Sul versante cinematografico troviamo il film francese “Ballerina” del 1937 diretto da Jean Benoit-Lévy e Marie Epstein, con le grandi danzarici Yvette Chauviré, Mia Slavenska e Jeanine Charrat. Il titolo originale “La Mort du cygne” si rifà al breve balletto di Michel Fokine ed è a sua volta tratto da un racconto del 1933 intitolato “La Mort du cygne” di Paul Morand. La coreografia venne creata da Serge Lifar. Un altro film lo troviamo con “Il cigno morente” (titolo originale “Umirayushchii Lebed”) a cura del regista Yevgeni Bauer con interprete Vera Karalli. La protagonista, una ballerina muta di nome Gizella (ispirata all’eroina romantica Giselle) si innamora di un giovane pensando di essere contraccambiata. Ma poi lo vede con un’altra ragazza e così si dedica completamente alla danza.
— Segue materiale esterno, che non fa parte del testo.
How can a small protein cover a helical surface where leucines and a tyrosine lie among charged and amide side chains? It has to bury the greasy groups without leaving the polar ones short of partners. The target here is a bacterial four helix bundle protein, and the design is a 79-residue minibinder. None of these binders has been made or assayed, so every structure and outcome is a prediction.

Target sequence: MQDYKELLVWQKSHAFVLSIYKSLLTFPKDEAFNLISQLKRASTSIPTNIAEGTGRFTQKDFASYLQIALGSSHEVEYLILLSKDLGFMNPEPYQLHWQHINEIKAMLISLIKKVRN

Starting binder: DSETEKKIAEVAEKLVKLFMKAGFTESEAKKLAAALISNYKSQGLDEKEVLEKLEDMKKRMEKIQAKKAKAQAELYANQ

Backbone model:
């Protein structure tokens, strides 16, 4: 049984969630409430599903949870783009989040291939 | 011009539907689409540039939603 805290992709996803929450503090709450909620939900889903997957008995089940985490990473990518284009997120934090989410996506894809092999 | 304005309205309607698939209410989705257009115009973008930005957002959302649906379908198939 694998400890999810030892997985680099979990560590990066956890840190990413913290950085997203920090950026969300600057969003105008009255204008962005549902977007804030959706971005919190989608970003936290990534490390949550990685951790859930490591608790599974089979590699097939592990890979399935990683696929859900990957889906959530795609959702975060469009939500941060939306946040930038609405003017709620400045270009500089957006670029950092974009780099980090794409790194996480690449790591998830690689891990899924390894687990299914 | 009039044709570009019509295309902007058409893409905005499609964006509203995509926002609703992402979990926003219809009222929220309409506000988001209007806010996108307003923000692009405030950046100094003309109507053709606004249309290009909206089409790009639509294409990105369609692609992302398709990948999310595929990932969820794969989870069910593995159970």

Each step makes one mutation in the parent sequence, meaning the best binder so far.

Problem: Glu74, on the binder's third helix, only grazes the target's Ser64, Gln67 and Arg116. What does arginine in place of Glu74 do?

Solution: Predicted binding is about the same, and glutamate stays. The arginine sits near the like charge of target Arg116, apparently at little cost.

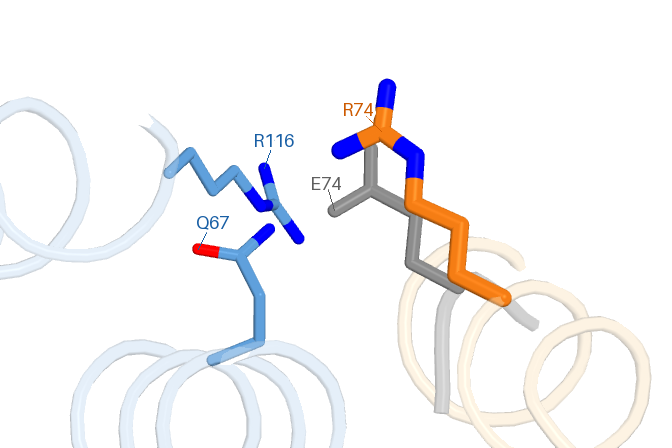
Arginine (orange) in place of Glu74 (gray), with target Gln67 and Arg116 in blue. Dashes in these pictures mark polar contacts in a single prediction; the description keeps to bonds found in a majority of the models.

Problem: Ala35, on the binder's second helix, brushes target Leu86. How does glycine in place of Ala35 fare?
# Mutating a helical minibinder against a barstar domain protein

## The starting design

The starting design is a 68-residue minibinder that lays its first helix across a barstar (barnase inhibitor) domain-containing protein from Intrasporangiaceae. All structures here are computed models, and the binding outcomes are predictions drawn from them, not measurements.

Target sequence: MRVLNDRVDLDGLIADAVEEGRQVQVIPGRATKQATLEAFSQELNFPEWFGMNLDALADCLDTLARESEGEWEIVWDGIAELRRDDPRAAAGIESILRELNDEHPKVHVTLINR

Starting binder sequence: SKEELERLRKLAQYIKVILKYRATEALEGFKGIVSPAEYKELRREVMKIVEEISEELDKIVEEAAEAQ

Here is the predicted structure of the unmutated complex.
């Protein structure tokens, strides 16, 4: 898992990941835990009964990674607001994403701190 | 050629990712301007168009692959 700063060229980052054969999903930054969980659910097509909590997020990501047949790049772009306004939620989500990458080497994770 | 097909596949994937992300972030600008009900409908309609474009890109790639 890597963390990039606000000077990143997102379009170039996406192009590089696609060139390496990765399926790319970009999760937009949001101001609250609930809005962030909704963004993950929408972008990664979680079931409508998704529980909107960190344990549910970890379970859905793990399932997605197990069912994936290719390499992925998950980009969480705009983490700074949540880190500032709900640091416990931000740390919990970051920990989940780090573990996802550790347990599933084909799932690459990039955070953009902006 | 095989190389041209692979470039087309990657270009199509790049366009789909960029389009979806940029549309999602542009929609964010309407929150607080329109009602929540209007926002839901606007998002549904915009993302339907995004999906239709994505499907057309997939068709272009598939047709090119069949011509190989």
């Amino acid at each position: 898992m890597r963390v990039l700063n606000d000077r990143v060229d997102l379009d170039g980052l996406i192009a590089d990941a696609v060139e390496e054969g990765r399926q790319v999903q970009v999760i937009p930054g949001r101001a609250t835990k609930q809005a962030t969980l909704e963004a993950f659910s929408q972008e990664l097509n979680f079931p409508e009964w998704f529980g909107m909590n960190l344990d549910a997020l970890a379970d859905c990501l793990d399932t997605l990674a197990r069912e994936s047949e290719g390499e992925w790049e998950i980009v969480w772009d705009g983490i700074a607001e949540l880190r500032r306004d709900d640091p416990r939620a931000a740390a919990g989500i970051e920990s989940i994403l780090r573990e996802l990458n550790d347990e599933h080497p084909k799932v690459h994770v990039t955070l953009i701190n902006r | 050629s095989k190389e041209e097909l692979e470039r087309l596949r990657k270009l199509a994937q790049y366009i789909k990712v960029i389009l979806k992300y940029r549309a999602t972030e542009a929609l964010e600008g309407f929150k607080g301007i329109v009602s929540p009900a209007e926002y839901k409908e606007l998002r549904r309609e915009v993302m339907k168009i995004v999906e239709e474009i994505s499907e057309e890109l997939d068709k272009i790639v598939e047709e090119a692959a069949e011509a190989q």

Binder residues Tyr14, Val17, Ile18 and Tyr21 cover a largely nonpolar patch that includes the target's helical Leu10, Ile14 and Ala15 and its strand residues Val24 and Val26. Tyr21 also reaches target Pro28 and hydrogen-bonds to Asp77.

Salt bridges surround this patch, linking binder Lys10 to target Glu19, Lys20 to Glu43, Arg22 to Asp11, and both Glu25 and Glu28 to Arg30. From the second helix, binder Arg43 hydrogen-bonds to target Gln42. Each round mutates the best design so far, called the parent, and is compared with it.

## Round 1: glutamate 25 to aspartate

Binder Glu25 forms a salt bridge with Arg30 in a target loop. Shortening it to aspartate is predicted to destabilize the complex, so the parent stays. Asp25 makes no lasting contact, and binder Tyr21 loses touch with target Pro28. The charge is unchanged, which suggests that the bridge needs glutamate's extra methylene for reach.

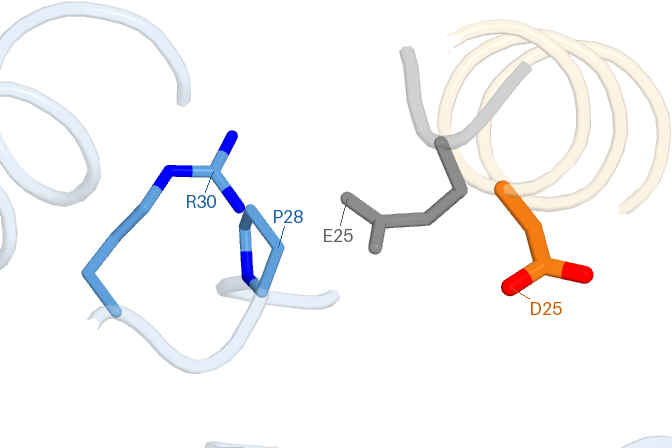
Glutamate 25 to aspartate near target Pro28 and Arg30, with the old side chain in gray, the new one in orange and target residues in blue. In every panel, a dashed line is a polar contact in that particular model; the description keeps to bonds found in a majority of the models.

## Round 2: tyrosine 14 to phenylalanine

In seguito l’artista Glinsky la prende in simpatia ammirandola danzare più volte ne “La morte del cigno” e la usa come modello per un dipinto sul tema del trapasso.
Quattro curiosità per concludere: 1) la ballerina Ljdia Kjiast sostenne nelle sue memorie di essere stata la prima interprete de “La morte del cigno” ma la sua affermazione non è mai stata documentata né provata. 2) Anche Maurice Béjart mise in scena uno spettacolo con il cigno protagonista, pur non avendo nulla a che fare con la celebre coreografia di Fokine la sua produzione si chiamava “Le Cygne” tratto da un poema di Rabindranath Tagore, in scena a Bruxelles con protagonisti Paolo Bortoluzzi, Germinal Casado, Patrick Belda, Lothar Hofgen, Beatriz Margenat. 3) In origine ci fu un altro balletto chiamato “Il cigno” in un atto su libretto di Catulle Mendès e musica di Charles Lecocq, andato in scena all’Opéra-Comique nel 1899, su coreografia di Mariquita, con interpreti Pepa Invernizzi, Aïda Boni, Jeanne Chasles, Dehelly e Mlle Davies. 4) Alcune ballerine, tra cui Ashley Bouder e Nina Ananiashvili hanno preso a modello le braccia del “cigno morente” per il “Lago dei cigni” quando hanno danzato l’uscita di Odette alla fine del secondo atto nel capolavoro di Čajkovsky.